= Another Antigone =

Play written by A. R. Gurney

Another Antigone is a play by A. R. Gurney. It was first produced in March 1987 at the Old Globe Theatre in San Diego, California. The play opened at Playwrights Horizons in New York City in January, 1988. It is dedicated by the playwright to John Tillinger. It was published by the Dramatists Play Service in January 1988. The play is based on the Greek tragedy, Antigone by Sophocles, which is a classic tale of how unbending hubris destroys all who fall prey to its spell. Another Antigone is the same story, with some modern twists.

==Summary==
Judy Miller, a gifted Jewish college senior, presents a short play to her Greek Theater professor, Henry Harper.

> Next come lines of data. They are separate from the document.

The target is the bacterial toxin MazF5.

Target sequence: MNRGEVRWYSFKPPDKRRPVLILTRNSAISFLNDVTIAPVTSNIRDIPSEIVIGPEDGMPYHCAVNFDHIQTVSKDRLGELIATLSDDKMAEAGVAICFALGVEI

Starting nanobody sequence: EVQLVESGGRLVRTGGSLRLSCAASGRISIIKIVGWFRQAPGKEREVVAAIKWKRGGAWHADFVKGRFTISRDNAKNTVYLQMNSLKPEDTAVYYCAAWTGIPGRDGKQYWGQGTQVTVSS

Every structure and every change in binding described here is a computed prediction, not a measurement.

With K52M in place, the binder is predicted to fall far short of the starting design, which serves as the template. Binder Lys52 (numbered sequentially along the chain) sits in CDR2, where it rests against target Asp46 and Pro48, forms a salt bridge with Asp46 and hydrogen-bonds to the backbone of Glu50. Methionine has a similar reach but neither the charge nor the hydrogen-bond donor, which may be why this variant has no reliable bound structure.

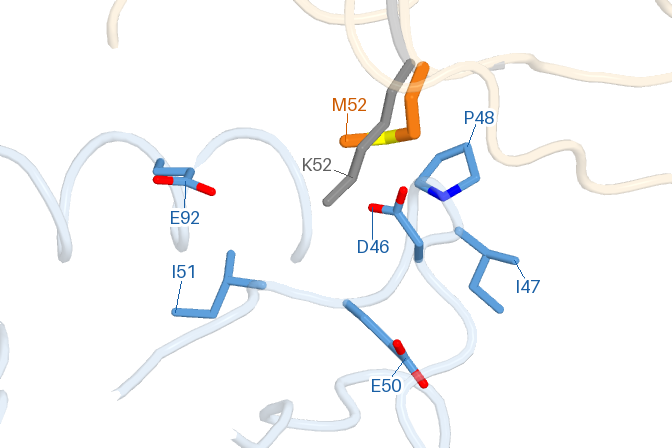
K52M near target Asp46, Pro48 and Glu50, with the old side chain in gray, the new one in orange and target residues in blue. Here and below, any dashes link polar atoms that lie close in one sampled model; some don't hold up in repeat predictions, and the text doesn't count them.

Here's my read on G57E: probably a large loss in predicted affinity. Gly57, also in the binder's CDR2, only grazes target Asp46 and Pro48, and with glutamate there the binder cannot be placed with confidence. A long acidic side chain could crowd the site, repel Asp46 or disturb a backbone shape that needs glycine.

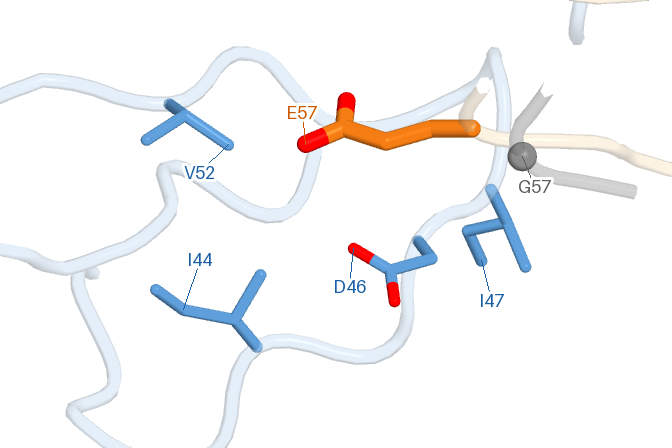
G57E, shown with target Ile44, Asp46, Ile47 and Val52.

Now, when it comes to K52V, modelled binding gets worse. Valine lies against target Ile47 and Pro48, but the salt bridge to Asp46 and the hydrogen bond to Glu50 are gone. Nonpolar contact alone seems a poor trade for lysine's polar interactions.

Judy submits an updated, anti-nuclear version of Antigone in place of the formal paper that Harper has assigned to her. Harper is adamant in his refusal to accept her paper and threatens to fail her (and hence keep her from graduating) if she doesn't provide a more traditional paper. A battle of wills ensues, as both of them refuse to budge from their convictions. She produces her play on campus, as tensions continue to mount. Judy also lodges a complaint with the university grievance committee, which elicits a visit from the dean not only to plead with Harper to soften his stand, but also to warn him that accusations of anti-Semitism (however unfounded) have arisen. The play ends with the Professor, like Creon of Sophocles' Antigone, cast out from his home and left to wander, while Judy's fate is unknown, except that her life's dreams and goals have been so challenged that its anyones guess if the "old" Judy even exists anymore.